Hypertension and angina pectoris caused by sorafenib
10.3760/cma.j.issn.1008-5734.2015.06.016
- VernacularTitle:索拉非尼致高血压和心绞痛
- Author:
Xinfeng ZHANG
1
;
Cuixia QIAO
;
Xufeng CHENG
;
Huaizhang WANG
;
Xuchu YANG
;
Qilong GAO
Author Information
1. 450008,郑州大学附属肿瘤医院中西医科
- Publication Type:Journal Article
- Keywords:
Sorafenib;
Hypertension;
Angina pectoris
- From:
Adverse Drug Reactions Journal
2015;(6):457-459
- CountryChina
- Language:Chinese
-
Abstract:
A 57-year-old male patient received oral sorafenib 400 mg twice daily for pulmonary metastases after operation of thyroid carcinoma.
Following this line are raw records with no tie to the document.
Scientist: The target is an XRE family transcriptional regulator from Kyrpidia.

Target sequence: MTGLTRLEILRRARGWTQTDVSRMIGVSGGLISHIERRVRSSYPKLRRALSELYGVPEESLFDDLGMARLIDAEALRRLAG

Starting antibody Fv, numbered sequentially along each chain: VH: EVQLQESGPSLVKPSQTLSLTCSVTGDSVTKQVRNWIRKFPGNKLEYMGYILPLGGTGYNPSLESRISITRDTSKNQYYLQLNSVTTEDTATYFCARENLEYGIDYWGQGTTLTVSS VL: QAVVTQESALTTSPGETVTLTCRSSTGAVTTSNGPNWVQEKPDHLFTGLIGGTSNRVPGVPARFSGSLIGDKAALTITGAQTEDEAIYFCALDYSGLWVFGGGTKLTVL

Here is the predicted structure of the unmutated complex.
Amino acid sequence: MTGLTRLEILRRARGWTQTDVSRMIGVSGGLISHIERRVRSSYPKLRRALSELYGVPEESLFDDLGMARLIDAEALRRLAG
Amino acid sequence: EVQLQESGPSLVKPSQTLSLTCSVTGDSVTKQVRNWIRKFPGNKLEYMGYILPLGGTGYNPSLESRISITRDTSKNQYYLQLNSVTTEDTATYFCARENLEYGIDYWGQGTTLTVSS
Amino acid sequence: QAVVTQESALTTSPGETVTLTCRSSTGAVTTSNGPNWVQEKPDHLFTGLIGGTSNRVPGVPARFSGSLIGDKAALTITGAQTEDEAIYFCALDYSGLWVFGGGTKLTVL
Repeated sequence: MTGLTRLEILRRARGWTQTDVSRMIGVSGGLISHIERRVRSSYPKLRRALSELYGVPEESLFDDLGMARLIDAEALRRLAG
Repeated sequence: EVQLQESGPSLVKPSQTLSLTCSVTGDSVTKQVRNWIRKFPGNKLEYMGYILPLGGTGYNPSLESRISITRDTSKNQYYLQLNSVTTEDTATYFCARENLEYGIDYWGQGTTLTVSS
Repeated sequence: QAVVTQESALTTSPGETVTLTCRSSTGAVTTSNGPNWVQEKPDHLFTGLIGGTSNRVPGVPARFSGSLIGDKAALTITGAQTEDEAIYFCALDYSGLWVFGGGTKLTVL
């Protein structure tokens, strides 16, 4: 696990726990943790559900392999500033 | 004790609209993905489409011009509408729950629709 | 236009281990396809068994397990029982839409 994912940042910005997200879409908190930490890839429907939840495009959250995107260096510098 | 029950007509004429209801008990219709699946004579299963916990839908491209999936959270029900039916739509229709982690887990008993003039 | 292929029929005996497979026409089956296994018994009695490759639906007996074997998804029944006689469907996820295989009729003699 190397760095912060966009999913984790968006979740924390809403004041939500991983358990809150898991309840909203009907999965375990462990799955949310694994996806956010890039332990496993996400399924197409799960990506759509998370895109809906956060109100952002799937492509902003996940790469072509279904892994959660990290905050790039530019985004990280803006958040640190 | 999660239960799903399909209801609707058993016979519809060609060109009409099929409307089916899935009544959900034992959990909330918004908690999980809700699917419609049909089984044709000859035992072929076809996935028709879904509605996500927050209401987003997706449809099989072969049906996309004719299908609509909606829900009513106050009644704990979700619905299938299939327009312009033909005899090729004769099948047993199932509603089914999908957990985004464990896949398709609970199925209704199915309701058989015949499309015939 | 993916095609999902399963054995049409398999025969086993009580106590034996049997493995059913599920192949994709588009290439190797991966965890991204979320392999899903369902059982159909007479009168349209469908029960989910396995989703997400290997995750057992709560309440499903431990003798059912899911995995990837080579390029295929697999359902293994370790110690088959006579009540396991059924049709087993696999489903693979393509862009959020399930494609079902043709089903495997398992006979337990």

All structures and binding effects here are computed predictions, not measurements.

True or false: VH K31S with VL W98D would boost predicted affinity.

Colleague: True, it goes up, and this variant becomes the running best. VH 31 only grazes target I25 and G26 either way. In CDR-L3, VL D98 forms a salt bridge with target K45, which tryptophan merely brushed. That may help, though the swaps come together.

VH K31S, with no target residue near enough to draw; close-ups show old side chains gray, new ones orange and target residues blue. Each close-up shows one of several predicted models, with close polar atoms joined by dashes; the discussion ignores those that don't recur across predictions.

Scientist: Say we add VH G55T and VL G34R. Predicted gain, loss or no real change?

About 3 and a half months of treatment,the patient experienced dizziness,pain in the anterior region of the heart and blood pressure of 180 / 105 mmHg(before treatment it was 120 / 75 mmHg). He received oral metoprolol administration(initial dose of 25 mg twice daily,gradually increased to 200 mg twice daily). About one and a half months later,he received sustained release capsules of isosorbide mononitrate 50 mg once daily because of the intermittent attack of precordial pain. Angina pectoris still occurred frequently. He underwent percutaneous coronary intervention twice(a total of 2 stents implantation). Hypertension and angina pectoris were still poorly controlled. On month 19 of sorafenib treatment,the dose of drug was reduced to 400 mg once daily. His blood pressure was 135 / 85 mmHg but angina still occurred intermittently. On month 22,sorafenib was stopped. Two months later,the patient's blood pressure declined to 130 / 80 mmHg,and the frequency of angina pectoris decreased. Four months after the termination of sorafenib,his blood pressure was 120 / 75 mmHg and no episode of angina pectoris occurred.